Осыпалась позолота с отца.
Вместо уютного, нарядного, обильного родного гнезда — скудно обставленная квартира. Единственное близкое, преданное существо — Арго до сих пор скучает и плачет по прежнему дому…
Сегодня утром, как тревожный нежданный зов, прозвучал по телефону голос отца. Он известил, что в субботу устраивается торжественный прием.
— Приходи и ты, — просто и буднично сказал отец. — Хватит дичиться. Что отрезано — не прирастишь. Не жизнь к нам, а мы к ней должны подстраиваться. Придешь?
— Н-не знаю, — застигнутая врасплох, жалобно промямлила Лена.
Она и в самом деле не знала, как поступит.
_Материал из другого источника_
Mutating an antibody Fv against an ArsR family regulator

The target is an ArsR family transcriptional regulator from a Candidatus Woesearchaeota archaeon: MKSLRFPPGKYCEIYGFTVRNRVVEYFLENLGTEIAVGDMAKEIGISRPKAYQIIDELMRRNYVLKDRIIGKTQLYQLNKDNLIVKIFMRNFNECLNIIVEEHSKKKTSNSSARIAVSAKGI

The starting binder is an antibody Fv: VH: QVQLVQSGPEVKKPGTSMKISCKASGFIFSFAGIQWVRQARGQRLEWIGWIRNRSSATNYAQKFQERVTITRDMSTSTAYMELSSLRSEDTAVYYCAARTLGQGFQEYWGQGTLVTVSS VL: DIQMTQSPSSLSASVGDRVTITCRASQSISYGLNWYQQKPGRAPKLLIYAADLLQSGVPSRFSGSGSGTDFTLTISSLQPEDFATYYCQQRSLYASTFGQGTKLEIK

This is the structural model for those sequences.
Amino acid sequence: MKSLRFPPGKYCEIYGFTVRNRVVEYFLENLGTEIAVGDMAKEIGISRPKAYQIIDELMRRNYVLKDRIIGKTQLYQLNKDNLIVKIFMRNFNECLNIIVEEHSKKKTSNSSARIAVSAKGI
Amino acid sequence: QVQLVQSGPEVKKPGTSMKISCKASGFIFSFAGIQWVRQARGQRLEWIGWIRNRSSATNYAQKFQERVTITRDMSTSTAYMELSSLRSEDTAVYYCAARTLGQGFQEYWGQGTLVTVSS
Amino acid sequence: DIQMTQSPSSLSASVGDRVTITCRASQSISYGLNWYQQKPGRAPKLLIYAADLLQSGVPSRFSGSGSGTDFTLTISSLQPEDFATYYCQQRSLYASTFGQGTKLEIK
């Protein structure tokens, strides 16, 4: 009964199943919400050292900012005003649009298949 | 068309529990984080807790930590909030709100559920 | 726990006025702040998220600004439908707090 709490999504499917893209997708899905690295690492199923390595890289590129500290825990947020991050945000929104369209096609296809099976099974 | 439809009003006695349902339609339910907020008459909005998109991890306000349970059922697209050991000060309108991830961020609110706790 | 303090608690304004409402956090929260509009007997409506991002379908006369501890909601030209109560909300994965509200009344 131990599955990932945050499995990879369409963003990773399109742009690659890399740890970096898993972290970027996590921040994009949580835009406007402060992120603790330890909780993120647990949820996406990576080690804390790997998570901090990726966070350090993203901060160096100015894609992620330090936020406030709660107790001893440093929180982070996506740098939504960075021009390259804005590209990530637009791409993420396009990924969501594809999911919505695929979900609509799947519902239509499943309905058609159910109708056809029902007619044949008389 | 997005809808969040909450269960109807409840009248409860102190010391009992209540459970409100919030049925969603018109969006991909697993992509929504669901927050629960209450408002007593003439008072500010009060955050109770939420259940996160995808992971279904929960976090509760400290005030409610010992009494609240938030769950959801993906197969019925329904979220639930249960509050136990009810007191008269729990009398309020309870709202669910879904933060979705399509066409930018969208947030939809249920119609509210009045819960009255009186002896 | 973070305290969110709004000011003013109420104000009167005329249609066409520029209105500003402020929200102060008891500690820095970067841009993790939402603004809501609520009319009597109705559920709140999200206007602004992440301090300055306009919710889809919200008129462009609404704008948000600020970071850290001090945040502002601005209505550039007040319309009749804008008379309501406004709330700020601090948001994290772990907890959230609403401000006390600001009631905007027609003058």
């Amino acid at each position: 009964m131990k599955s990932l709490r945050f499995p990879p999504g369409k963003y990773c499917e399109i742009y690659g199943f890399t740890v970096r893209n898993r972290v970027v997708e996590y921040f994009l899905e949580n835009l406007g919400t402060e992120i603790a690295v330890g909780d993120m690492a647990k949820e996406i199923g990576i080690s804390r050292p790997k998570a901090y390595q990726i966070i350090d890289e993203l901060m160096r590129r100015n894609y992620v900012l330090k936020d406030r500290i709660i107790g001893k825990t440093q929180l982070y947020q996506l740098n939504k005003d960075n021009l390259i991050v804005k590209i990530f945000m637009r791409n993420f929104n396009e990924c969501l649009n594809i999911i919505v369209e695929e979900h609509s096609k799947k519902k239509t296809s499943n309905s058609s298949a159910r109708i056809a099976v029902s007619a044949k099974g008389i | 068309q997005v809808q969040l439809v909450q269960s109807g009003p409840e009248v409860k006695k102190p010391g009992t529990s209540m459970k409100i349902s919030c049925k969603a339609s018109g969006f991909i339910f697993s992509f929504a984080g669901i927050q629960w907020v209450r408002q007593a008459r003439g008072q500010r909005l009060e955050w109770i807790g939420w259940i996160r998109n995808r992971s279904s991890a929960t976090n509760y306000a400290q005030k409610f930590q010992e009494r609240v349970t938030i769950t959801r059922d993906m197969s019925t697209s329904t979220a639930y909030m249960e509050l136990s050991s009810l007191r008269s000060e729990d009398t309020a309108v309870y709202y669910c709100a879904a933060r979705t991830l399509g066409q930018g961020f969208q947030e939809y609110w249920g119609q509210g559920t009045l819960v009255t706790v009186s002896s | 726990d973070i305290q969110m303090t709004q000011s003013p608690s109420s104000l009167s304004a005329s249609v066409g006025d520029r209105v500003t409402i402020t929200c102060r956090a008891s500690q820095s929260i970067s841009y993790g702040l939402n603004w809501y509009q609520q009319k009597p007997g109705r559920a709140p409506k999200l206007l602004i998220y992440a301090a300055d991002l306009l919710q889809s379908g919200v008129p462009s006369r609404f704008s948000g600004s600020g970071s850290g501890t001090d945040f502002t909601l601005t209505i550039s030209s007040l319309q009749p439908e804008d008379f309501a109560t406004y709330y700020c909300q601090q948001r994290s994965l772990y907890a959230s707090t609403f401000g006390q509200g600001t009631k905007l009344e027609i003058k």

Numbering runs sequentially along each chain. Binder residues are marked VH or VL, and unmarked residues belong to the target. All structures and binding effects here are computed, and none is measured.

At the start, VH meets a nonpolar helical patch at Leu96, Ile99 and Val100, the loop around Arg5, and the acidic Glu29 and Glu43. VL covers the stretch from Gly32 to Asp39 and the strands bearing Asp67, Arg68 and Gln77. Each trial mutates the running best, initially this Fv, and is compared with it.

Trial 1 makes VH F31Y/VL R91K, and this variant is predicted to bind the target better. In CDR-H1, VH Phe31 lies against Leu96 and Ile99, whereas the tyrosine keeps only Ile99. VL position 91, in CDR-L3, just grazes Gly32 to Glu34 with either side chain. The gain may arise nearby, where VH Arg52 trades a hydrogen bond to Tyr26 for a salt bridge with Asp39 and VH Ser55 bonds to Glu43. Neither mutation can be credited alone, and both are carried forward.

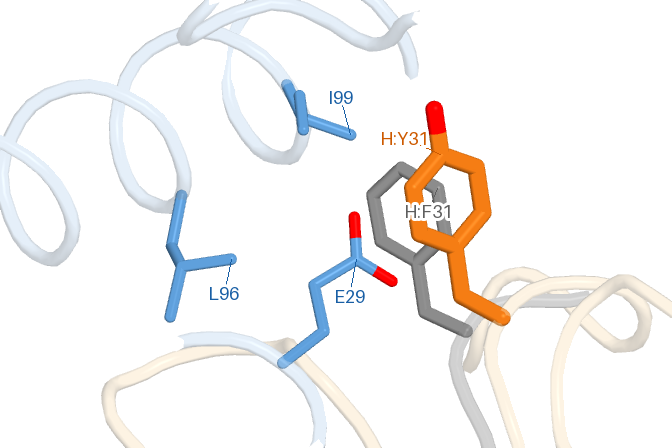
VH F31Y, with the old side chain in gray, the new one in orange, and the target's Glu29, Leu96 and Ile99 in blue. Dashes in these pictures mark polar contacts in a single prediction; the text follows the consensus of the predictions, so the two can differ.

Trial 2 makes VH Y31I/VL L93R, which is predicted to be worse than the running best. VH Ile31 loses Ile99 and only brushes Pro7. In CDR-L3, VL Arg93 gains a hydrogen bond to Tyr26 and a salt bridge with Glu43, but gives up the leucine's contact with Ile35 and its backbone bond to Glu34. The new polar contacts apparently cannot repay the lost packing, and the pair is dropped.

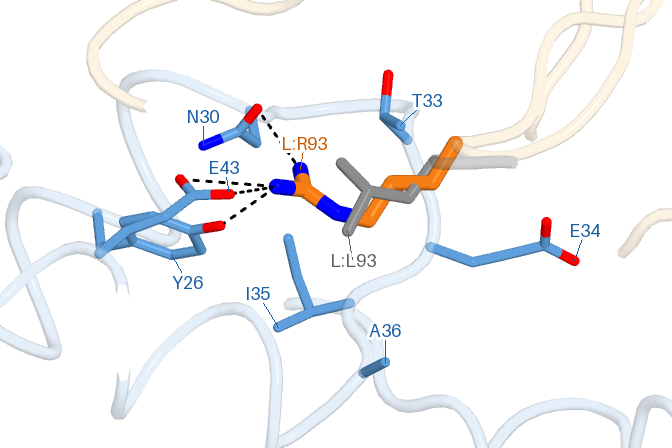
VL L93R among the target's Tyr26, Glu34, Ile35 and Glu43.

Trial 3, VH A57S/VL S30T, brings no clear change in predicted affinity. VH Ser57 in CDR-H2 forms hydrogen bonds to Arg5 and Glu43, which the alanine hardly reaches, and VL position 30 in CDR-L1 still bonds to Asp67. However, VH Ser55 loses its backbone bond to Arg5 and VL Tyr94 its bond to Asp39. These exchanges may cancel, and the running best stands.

С тех пор как ушла из дому, временно и нехотя поселилась в бывшей квартире молодой мачехи, Лена постоянно испытывала гнетущее раздражающее чувство оторванности от мира. Ей все время было неуютно и зябко, она сторонилась друзей, избегала знакомых и могла подолгу окаменело сидеть, ничего не слыша, не видя и ни о чем не думая.
Она тосковала об отце. Без него ей, как посаженной в клетку птице, не хватало простора и высоты. И как плененная птица, забившись, ломает о решетку крылья, так и Лена, забывшись, постоянно ранилась мыслями об отце. «Посоветуюсь с папой», — решала она и тут же вспоминала, что того, прежнего ее папы — нет. «Спрошу у папы», — прорубала она выход из запутанного лабиринта, а через миг сжималась подбито: не было больше папы, который все знал, все смел и все мог.